En vue de rivaliser avec les meilleures nations africaines, quels sont les obstacles majeurs que la Fédération ivoirienne d’escrime doit surmonter ?
Le plus grand défi est celui de la formation. Nous devons former davantage nos athlètes, nos entraîneurs et nos encadreurs techniques. Sans une formation solide et des moyens suffisants, il sera difficile de franchir un cap. Nous faisons beaucoup avec le bénévolat mais l’accompagnement de la tutelle et des partenaires est indispensable.
Quelles initiatives avez-vous mises en place dans ce sens ?

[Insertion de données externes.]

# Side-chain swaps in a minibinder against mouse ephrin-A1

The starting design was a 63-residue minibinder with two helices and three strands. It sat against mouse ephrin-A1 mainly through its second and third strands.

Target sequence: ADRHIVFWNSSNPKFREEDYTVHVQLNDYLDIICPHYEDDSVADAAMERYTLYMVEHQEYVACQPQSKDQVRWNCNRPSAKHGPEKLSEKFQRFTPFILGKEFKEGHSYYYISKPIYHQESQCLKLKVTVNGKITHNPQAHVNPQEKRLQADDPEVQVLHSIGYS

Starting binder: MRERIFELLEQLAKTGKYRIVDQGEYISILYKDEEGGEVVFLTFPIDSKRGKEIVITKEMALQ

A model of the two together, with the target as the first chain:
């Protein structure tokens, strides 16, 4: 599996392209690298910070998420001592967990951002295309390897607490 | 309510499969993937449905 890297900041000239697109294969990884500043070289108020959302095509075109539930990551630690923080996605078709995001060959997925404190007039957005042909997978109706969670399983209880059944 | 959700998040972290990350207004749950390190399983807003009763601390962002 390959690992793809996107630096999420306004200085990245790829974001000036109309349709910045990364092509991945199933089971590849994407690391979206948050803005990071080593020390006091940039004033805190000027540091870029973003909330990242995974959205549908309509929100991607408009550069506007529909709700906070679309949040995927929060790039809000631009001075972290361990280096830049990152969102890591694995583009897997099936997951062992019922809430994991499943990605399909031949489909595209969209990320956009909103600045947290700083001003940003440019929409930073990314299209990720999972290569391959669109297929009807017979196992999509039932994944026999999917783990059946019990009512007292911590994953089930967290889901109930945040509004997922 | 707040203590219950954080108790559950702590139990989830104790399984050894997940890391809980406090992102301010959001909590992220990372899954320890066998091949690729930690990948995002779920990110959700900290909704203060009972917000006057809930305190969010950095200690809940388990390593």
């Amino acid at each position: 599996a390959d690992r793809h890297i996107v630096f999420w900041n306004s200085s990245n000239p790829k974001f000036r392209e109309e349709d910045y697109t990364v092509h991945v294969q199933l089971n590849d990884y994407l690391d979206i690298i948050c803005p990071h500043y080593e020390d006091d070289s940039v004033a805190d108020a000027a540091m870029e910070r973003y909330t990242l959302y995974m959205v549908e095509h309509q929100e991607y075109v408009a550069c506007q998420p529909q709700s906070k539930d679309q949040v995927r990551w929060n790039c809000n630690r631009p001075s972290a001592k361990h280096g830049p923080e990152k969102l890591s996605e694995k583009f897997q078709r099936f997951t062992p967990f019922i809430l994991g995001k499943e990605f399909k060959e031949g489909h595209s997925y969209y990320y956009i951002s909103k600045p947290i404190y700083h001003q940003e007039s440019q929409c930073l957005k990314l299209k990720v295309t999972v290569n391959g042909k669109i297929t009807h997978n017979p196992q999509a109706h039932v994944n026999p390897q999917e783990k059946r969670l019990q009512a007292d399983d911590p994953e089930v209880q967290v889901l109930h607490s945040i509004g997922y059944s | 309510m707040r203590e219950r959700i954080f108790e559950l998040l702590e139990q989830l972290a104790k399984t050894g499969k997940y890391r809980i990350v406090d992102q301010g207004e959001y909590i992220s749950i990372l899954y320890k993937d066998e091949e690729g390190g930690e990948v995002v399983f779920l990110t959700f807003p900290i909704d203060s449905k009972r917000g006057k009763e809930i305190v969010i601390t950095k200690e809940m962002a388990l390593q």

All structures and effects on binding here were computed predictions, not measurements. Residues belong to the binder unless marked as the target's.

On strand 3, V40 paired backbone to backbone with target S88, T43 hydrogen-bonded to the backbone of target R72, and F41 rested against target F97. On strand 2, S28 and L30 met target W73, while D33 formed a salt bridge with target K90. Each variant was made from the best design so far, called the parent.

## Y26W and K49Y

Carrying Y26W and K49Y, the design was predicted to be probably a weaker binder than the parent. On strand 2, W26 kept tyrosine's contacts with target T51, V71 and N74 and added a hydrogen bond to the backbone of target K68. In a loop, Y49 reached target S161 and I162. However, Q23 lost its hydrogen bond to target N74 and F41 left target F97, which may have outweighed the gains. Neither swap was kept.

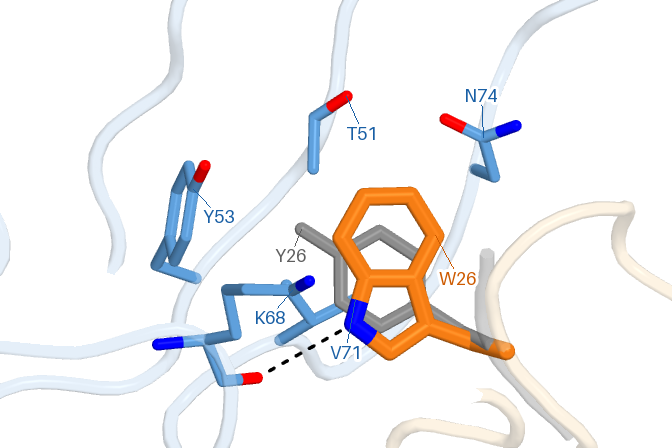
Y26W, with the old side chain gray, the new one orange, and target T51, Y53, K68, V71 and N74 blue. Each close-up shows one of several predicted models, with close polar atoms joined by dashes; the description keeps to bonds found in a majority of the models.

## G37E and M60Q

Le Directeur technique national dispose de plusieurs projets, notamment l’introduction de l’escrime dans les établissements scolaires afin de détecter de jeunes talents. Il faut aller vers les jeunes, identifier les meilleurs profils et les accompagner progressivement vers le haut niveau.
Quel message à l’endroit des Ivoiriens ?
Je voudrais remercier l’État de Côte d’Ivoire, la Direction technique, les bénévoles, les partenaires, la presse et tous ceux qui nous soutiennent. Organiser un Championnat d’Afrique et obtenir des médailles dans une discipline aussi exigeante que l’escrime est une satisfaction. Nous appelons les Ivoiriens à continuer de nous soutenir afin que l’escrime puisse grandir et s’imposer davantage dans notre pays.